Laravel uses PHP's reflection API for several components. Of these, the inverson-of-control (IoC) dependency injection container and controller method injection are most visible to developers.

To more clearly illustrate the use of reflection, here's a dramatically simplified version of the routine Laravel's IoC container class uses to build up an object's dependencies through constructor injection:

function build($className)  {     $reflector = new ReflectionClass($className);     $constructor = $reflector->getConstructor();      foreach ($constructor->getParameters() as $dependency) {         $instances[] = build($dependency->getClass()->name);     }      return $reflector->newInstanceArgs($instances); } 

As we can see, the concept isn't too difficult to understand. The container uses PHP's ReflectionClass to find the names of the classes in an object's constructor, and then loops through each of these names recursively to create instances of each object in the dependency tree. With these instances, build() finally instantiates the original class and passes the dependencies as arguments to the constructor.

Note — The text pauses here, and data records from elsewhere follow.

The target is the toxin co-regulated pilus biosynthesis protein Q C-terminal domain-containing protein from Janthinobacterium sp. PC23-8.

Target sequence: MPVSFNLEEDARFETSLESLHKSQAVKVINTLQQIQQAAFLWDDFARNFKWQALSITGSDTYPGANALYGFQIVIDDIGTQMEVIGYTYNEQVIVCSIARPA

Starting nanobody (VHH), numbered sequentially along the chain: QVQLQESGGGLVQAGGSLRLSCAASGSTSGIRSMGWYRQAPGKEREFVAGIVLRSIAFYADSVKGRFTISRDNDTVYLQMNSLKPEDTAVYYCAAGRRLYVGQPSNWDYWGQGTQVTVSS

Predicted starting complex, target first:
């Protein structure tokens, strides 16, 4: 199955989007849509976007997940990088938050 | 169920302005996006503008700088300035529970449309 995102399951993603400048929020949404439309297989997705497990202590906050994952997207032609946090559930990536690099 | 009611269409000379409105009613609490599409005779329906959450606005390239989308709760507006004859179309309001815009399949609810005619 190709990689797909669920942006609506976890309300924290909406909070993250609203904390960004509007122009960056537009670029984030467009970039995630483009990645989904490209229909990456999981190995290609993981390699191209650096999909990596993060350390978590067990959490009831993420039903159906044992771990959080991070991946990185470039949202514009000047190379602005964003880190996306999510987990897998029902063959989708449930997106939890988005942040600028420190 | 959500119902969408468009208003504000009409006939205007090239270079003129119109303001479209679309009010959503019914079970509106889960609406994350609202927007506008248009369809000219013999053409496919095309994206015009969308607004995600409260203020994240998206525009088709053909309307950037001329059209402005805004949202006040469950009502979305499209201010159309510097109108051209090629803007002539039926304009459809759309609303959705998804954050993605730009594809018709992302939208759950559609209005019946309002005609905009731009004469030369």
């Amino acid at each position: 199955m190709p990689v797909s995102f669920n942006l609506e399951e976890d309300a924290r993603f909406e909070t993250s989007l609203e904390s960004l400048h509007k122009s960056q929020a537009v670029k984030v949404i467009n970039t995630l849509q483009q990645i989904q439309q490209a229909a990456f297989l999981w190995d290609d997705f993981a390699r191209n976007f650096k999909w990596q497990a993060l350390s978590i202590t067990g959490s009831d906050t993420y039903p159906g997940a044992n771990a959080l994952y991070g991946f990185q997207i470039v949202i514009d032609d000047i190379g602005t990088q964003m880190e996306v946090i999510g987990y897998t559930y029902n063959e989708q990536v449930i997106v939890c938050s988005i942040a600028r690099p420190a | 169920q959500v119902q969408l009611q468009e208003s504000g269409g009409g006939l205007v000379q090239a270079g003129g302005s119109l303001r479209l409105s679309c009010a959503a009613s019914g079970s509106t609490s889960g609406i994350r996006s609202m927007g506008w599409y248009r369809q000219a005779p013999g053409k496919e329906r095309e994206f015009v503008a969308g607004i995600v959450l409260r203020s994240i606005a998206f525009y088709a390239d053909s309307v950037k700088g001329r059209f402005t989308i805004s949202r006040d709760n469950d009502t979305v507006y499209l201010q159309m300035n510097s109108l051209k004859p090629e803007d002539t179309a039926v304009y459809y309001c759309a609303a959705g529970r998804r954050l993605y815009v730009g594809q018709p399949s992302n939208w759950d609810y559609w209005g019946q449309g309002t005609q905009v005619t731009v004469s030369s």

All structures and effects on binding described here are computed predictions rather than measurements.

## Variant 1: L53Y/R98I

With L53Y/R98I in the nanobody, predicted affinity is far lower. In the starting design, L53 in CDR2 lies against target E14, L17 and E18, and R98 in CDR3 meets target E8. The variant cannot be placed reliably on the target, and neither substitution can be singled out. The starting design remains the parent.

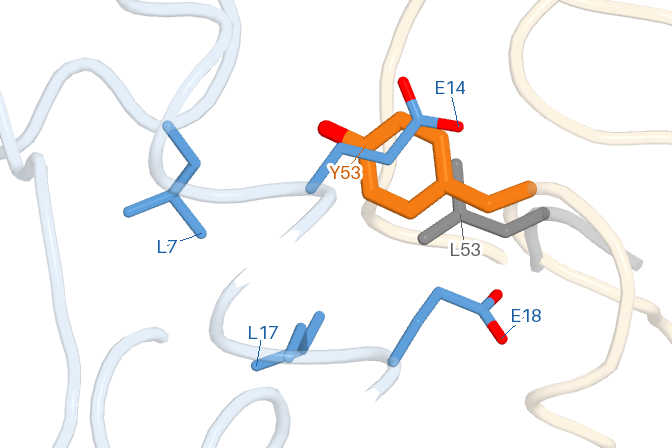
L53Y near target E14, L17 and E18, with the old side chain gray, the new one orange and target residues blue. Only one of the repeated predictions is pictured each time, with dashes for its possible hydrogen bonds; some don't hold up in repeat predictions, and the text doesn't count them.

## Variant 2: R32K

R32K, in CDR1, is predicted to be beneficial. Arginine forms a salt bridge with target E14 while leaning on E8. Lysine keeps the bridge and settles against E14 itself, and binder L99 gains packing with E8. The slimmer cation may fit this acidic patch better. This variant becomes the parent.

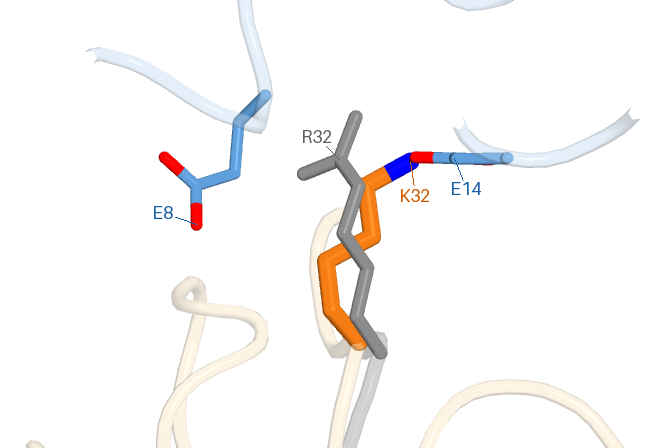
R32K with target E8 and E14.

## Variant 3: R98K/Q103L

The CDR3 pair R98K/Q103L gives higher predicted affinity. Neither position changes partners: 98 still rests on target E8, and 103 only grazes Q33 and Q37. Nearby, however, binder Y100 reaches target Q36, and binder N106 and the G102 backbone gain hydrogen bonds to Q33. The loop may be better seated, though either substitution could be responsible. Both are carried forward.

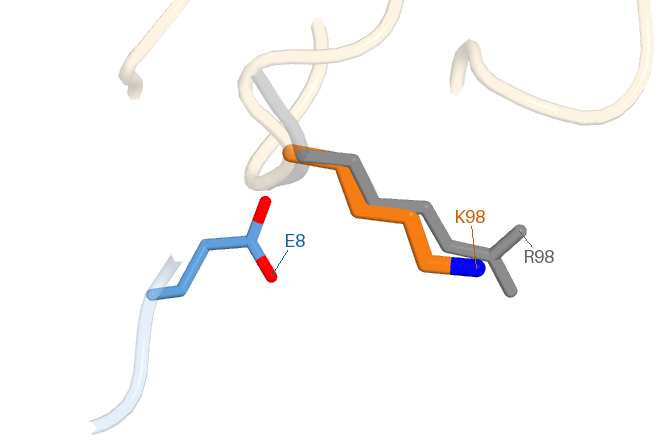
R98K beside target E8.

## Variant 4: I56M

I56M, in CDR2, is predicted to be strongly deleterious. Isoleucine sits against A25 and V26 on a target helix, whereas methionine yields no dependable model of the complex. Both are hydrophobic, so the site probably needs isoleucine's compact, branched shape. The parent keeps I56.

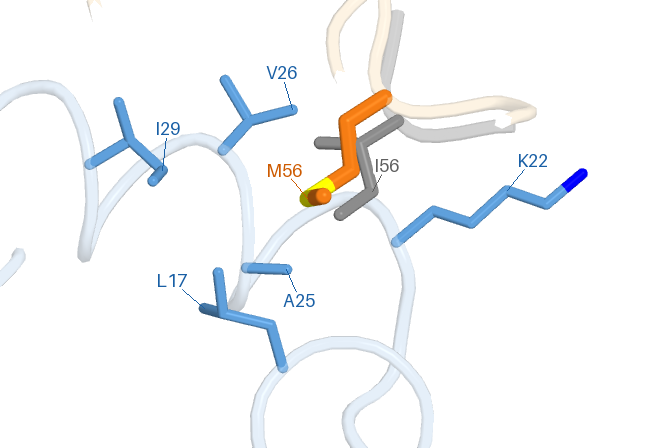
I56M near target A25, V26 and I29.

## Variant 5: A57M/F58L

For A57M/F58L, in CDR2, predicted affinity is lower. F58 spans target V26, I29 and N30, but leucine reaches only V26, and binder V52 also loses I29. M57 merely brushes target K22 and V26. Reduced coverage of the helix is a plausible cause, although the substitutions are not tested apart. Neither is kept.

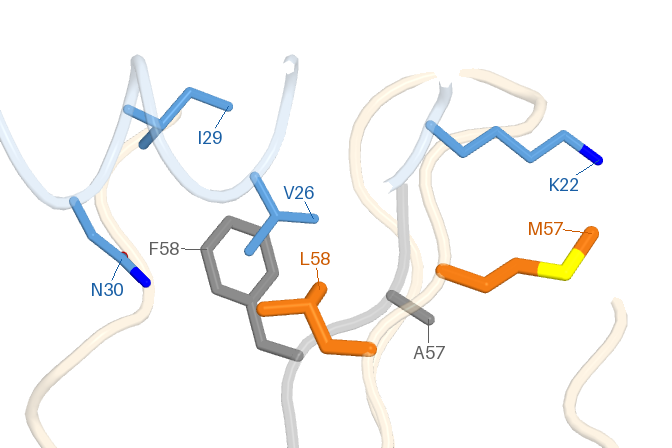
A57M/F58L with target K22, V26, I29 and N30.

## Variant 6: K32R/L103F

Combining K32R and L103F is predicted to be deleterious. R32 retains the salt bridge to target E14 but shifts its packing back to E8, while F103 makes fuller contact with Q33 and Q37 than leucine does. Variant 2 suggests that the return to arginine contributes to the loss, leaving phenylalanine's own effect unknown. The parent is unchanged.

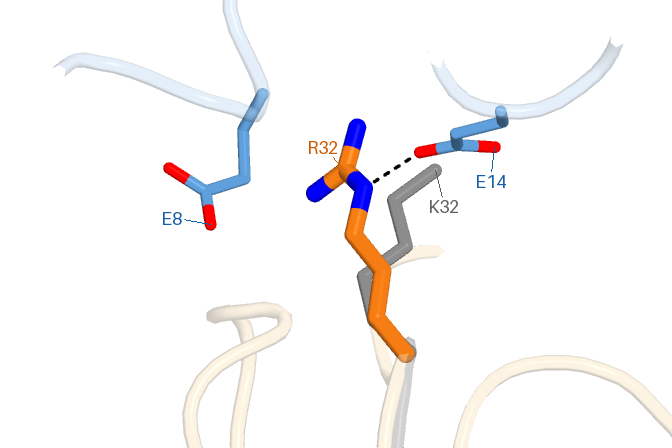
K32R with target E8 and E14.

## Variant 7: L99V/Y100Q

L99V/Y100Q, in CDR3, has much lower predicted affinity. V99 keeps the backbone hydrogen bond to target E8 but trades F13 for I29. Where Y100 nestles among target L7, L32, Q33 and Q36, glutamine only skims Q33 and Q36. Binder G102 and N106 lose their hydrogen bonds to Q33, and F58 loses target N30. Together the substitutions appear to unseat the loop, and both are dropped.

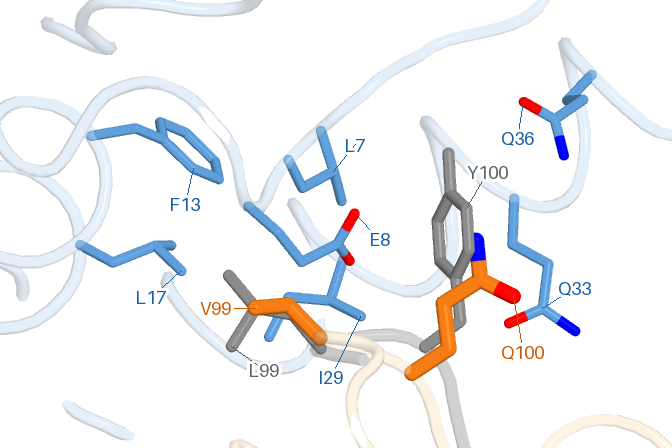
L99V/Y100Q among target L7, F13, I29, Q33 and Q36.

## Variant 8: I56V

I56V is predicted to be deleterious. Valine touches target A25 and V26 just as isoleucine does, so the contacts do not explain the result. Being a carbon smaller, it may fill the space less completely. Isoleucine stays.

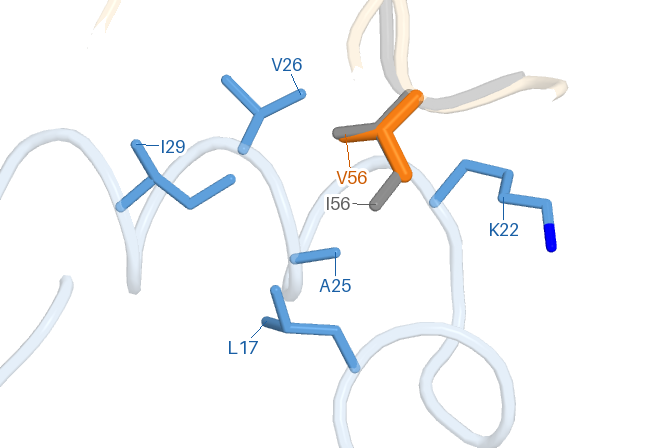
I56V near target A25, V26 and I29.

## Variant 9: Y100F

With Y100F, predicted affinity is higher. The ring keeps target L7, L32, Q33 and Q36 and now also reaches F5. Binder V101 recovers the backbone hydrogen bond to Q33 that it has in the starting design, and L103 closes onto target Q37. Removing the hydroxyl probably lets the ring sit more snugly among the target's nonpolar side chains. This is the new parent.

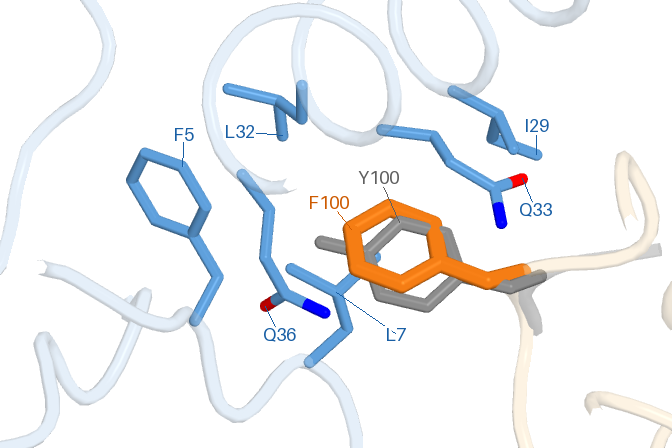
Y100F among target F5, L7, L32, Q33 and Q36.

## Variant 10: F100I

Controller method injection uses the same container functionality shown above to resolve instances of dependencies declared as method parameters, but there's a bit of extra logic needed to separate class dependencies from route parameters:

function dispatch(Route $route, Controller $controller, $methodName)  {     $routeParameters = $route->parametersWithoutNulls();     $method = new ReflectionMethod($controller, $methodName);      foreach ($method->getParameters() as $index => $parameter) {         $class = $parameter->getClass();          if ($class !== null) {             $instance = build($class->name);             array_splice($routeParameters, $index, 0, [ $instance ]);         }     }      $controller->callAction($methodName, $routeParameters); } 

Again, this adaptation is slimmed-down to highlight the role reflection plays and relies on our build() function shown previously. The ControllerDispatcher class uses the getParameters() method of PHP's ReflectionMethod to determine which parameters a controller method expects, and then loops through these to find parameters that represent dependencies that it can resolve from the container. Then, it splices each dependency it finds back into the array of route parameters that it passes back to the controller method defined for the route. See RouteDependencyResolverTrait for details.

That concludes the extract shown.